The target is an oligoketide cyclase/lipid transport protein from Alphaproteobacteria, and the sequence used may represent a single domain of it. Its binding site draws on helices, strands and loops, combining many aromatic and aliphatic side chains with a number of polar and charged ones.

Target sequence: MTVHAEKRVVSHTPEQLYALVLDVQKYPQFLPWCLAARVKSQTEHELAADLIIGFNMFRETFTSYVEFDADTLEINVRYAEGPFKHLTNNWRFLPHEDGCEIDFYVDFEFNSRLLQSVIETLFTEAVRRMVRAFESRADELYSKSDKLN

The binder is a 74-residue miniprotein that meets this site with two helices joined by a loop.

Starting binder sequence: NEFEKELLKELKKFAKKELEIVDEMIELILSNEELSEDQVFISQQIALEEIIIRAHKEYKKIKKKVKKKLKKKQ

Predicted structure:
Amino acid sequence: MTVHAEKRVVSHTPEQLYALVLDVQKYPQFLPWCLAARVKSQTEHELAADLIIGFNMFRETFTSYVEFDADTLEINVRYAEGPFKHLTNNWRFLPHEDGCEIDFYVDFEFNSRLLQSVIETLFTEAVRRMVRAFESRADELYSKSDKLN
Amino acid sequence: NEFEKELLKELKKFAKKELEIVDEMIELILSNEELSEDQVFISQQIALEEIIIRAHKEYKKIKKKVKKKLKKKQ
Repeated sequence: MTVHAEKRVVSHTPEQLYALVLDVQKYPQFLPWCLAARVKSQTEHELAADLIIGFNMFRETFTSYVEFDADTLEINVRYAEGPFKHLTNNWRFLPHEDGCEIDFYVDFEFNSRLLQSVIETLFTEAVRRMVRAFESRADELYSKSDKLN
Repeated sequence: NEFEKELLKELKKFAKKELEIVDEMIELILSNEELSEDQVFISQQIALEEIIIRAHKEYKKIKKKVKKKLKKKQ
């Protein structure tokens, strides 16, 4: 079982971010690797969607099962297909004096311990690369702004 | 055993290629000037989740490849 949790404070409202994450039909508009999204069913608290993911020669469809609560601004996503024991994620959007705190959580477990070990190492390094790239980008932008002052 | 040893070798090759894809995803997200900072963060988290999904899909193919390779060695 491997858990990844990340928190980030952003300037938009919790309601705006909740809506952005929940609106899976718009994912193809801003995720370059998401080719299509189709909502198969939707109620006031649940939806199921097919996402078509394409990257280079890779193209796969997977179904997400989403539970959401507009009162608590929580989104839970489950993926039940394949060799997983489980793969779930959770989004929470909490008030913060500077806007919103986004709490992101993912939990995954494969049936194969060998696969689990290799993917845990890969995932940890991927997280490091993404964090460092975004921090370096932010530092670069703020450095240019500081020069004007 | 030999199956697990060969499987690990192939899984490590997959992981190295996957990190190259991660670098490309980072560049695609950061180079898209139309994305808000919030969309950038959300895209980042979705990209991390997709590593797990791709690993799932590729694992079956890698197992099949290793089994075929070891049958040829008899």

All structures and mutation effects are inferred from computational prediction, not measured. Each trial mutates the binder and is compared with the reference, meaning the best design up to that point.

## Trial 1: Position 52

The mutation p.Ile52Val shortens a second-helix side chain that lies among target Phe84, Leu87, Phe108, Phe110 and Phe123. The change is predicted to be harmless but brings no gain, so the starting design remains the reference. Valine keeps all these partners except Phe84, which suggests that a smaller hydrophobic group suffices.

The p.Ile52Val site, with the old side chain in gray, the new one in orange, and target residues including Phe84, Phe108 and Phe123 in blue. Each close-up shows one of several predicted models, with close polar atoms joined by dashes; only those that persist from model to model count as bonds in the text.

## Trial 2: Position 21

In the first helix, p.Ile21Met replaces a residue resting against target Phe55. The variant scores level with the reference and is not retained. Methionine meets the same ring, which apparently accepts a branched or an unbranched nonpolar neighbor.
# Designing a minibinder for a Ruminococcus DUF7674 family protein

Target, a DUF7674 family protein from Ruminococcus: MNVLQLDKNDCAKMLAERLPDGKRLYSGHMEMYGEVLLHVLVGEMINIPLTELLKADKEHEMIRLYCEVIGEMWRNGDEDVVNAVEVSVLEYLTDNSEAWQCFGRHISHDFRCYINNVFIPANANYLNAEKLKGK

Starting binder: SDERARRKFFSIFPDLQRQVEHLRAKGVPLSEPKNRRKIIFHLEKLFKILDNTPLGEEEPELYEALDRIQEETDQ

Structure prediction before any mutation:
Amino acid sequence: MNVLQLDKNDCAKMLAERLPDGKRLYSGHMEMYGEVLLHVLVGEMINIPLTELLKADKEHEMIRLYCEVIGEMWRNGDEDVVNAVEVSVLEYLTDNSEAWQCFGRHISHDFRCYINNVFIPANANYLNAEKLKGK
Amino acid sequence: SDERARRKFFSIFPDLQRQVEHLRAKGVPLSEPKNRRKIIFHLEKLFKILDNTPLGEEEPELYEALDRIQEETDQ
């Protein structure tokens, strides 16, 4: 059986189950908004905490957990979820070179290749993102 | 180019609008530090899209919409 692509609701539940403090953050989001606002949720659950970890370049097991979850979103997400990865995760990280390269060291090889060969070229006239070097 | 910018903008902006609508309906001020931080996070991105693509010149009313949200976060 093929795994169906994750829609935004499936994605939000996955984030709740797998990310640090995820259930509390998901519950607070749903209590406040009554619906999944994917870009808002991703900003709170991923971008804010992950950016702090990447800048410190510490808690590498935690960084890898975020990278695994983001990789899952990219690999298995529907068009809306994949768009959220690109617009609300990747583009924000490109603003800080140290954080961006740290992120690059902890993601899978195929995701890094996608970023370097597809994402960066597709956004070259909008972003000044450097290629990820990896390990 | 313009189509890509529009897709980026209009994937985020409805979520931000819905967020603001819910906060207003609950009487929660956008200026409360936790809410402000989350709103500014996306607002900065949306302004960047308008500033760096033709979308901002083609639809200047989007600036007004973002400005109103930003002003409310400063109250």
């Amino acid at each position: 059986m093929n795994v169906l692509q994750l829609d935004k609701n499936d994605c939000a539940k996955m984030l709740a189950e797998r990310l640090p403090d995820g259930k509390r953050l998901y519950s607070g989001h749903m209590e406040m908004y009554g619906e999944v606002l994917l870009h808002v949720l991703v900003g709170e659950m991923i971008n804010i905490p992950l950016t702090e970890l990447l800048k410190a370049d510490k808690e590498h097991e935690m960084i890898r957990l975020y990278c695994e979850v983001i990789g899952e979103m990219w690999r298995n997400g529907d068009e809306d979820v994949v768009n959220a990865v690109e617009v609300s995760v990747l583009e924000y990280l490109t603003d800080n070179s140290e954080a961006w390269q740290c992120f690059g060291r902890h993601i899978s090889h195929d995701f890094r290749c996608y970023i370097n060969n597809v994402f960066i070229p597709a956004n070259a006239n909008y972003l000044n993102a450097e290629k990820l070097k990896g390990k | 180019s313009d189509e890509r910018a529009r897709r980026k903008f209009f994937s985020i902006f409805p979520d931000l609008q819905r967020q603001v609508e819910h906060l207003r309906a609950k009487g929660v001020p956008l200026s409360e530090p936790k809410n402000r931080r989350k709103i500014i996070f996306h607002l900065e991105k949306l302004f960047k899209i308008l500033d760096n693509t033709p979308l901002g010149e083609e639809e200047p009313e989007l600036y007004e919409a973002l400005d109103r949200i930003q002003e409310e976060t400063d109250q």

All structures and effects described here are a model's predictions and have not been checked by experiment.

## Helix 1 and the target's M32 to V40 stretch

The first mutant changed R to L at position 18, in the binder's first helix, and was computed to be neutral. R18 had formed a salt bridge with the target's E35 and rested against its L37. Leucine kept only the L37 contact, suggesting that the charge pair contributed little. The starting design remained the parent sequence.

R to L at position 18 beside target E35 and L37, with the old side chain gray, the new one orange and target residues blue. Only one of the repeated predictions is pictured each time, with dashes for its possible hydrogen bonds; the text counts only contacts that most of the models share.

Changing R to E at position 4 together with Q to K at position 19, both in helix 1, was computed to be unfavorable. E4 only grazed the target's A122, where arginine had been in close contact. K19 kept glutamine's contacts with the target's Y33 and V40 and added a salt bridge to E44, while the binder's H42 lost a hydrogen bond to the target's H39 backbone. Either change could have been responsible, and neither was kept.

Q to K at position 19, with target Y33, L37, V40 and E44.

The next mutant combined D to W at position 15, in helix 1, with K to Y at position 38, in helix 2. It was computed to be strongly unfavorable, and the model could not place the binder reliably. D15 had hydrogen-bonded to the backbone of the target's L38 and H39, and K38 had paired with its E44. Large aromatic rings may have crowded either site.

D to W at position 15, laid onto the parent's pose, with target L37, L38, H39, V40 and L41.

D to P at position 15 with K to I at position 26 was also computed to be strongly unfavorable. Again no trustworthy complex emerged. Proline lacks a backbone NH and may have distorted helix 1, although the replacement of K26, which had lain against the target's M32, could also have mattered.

-=-=-=-=-

Examine the listing above and state the number of lines that contain the word "reference", with no further remarks.

» **Output**: 3